2007年02月20日

インド、列車爆発で67名死亡

 >これだけは知っておきたい今日の国際・海外ニュース

 ▼今日のポイント▼
 インド、列車爆発で67名死亡


 <解説>
 インドの北部ハリヤナ州で、インドとパキスタンを結ぶ急行
 列車が爆発・炎上し、少なくとも67人が死亡した。

 列車には600人以上が乗車しており、大半はパキスタン人で
 あった模様。

 鎮火後、現場から起爆装置が入ったスーツケース2個が発見
 されており、パキスタン外相のインド訪問直前にあたること
 から、両国間の対話妨害を狙ったテロ事件の可能性が強まって
 いる。

 列車は「友好急行」と呼ばれ、第3次印パ戦争終結後の
 1976年に運行を再開。

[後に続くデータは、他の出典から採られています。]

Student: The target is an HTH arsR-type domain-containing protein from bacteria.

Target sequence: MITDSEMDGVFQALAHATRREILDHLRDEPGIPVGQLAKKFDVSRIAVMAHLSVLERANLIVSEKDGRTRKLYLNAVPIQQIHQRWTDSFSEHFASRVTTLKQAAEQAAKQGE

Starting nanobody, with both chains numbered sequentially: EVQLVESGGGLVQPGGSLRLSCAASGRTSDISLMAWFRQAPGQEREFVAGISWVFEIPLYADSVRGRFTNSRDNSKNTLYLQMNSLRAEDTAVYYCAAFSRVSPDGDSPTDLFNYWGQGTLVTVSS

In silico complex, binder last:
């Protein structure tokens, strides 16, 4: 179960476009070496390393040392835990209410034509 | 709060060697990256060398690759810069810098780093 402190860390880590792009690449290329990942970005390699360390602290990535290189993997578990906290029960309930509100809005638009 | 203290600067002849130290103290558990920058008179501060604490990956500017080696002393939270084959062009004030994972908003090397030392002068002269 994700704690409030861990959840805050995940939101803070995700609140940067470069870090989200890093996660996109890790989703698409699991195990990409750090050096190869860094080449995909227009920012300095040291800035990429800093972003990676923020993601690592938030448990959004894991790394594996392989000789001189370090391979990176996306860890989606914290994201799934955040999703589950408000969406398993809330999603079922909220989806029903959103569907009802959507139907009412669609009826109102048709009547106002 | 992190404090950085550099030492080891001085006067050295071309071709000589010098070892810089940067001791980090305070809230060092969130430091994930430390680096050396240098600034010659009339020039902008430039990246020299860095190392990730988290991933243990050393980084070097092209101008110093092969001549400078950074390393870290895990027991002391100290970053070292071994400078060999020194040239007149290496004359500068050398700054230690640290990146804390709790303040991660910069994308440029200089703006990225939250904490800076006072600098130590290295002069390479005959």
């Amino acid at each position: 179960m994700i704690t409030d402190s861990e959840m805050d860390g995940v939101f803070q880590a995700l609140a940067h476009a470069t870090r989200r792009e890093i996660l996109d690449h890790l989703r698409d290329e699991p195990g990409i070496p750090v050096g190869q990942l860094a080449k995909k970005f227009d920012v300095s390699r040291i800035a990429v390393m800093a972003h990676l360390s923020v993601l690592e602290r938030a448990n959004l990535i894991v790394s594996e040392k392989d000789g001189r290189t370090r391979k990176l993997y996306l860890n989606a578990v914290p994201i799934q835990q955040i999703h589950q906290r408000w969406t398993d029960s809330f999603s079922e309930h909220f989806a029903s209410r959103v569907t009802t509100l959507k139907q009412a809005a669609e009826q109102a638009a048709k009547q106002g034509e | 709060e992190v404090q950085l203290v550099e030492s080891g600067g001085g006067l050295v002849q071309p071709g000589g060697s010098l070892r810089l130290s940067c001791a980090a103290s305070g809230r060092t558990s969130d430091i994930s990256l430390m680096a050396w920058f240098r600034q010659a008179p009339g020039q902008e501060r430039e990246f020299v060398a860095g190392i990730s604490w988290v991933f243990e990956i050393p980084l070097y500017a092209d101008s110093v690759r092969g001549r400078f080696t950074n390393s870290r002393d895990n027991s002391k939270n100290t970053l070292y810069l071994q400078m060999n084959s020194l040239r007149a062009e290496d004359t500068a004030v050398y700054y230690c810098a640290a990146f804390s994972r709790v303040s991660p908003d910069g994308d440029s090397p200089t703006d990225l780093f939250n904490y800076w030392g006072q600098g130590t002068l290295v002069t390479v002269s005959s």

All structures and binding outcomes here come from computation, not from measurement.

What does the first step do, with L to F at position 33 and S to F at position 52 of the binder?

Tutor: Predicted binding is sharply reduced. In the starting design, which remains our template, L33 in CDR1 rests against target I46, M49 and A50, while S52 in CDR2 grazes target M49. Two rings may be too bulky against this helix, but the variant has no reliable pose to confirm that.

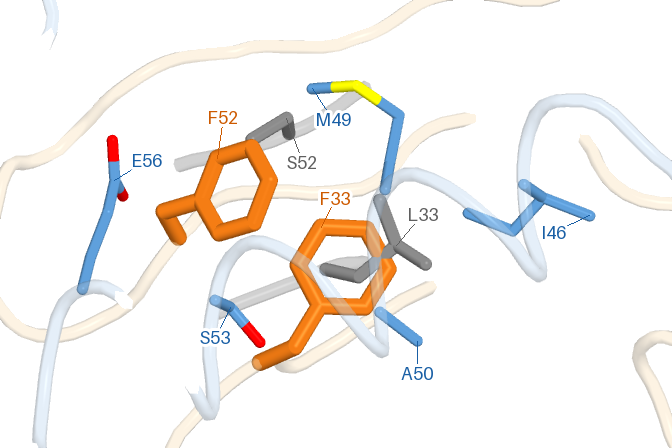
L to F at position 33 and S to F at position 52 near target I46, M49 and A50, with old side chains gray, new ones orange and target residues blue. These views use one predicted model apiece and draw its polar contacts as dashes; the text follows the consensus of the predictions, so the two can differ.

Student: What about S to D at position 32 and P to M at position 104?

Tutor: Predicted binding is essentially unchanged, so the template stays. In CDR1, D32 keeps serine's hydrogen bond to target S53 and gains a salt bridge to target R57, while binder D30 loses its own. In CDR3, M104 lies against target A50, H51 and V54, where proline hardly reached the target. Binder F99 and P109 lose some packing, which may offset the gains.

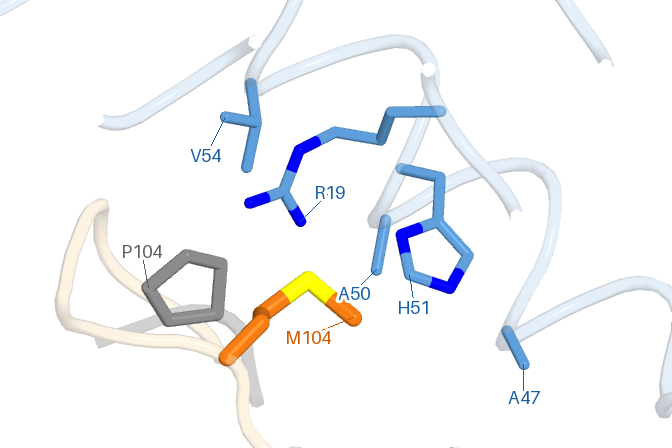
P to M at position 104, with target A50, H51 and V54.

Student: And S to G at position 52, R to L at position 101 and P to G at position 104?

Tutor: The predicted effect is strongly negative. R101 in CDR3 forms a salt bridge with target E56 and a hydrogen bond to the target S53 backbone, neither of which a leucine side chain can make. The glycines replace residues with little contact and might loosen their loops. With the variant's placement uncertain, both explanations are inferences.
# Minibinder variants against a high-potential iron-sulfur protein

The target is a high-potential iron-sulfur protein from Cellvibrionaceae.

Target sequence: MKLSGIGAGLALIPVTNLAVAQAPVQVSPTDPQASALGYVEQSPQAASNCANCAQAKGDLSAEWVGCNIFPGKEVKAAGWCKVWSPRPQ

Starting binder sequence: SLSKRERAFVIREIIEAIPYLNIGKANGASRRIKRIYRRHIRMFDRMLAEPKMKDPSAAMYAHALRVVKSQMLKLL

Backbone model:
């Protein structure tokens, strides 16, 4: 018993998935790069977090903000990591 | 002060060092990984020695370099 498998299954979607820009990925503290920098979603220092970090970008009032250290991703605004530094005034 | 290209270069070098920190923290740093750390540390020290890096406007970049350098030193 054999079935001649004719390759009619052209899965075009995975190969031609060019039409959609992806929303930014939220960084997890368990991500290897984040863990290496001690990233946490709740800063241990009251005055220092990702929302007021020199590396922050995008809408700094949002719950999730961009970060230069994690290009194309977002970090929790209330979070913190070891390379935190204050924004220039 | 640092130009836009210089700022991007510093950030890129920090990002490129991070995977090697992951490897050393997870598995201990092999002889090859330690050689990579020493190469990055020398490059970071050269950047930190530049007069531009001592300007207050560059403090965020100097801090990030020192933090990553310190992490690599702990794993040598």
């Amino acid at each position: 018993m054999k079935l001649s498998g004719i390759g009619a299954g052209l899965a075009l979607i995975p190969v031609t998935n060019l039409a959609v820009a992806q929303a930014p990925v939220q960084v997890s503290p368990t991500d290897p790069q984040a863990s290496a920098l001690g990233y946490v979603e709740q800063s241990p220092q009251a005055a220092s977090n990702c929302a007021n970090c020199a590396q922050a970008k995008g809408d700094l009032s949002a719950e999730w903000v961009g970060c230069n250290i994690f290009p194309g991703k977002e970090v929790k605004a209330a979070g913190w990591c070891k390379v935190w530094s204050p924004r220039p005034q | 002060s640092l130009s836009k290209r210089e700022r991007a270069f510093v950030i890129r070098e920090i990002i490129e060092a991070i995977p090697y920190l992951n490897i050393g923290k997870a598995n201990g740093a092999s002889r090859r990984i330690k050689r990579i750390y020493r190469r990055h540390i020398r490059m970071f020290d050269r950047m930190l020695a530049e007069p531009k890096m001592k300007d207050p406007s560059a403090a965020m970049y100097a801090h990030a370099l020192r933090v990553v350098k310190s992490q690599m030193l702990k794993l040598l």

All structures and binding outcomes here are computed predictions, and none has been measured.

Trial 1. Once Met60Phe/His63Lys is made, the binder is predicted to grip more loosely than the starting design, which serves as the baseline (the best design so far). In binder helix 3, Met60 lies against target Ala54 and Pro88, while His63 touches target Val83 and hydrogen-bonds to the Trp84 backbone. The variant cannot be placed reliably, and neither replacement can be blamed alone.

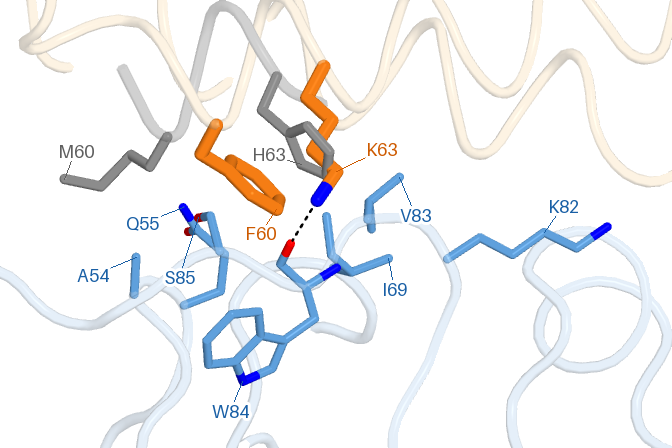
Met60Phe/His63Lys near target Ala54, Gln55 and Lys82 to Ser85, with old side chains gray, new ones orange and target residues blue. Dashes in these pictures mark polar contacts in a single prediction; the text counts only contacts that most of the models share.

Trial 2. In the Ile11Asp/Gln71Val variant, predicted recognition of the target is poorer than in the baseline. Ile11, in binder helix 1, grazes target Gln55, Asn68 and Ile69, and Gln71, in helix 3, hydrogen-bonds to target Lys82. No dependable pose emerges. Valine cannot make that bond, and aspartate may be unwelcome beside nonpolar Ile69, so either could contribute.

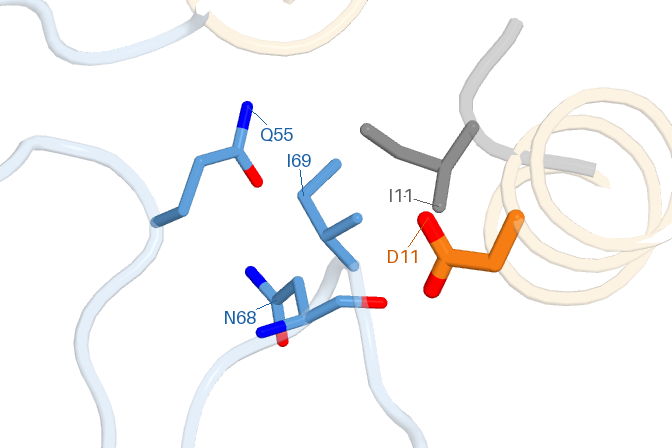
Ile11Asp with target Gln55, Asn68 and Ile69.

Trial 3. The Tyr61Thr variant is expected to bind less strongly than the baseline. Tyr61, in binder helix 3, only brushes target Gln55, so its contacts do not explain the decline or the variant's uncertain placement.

その後は、両国間の緊張と緩和に
 合わせる形で、運転の停止と再開を繰り返していた。


 
 ■今日のキーワード■ 印パ関係の歴史
 ⇒ インドとパキスタンは、元々、共にイギリスの占領下に
 ある同じ国であったが、第2次世界大戦の終わりとともに
 独立することとなった。

 この時、ヒンドゥー教徒の国として独立したのがインドであり、
 イスラム教徒の国として独立したのがパキスタンである。

 当然、その過程では、さまざまな衝突が起こり、多くの難民
 や争いによる犠牲者を生んだ。

 特に、北部のカシミール地方の帰属をめぐっては、激しく
 対立し、両国の関係は極度に悪化していった。 
 1970年までに3度の戦争を起こし、ついには、両国共に
 核を保有するに至っている。

 70年以降は、政治的には安定した状態が保たれており、
 大きな戦火を交えることもないが、イスラム過激派による
 ものと見られるテロや、それに対する報復テロが頻発している。

 2001年のインド国会議事堂襲撃事件では14名が死亡。
 昨年7月にムンバイで起きた連続列車爆弾テロでは、
 約200名が犠牲となった。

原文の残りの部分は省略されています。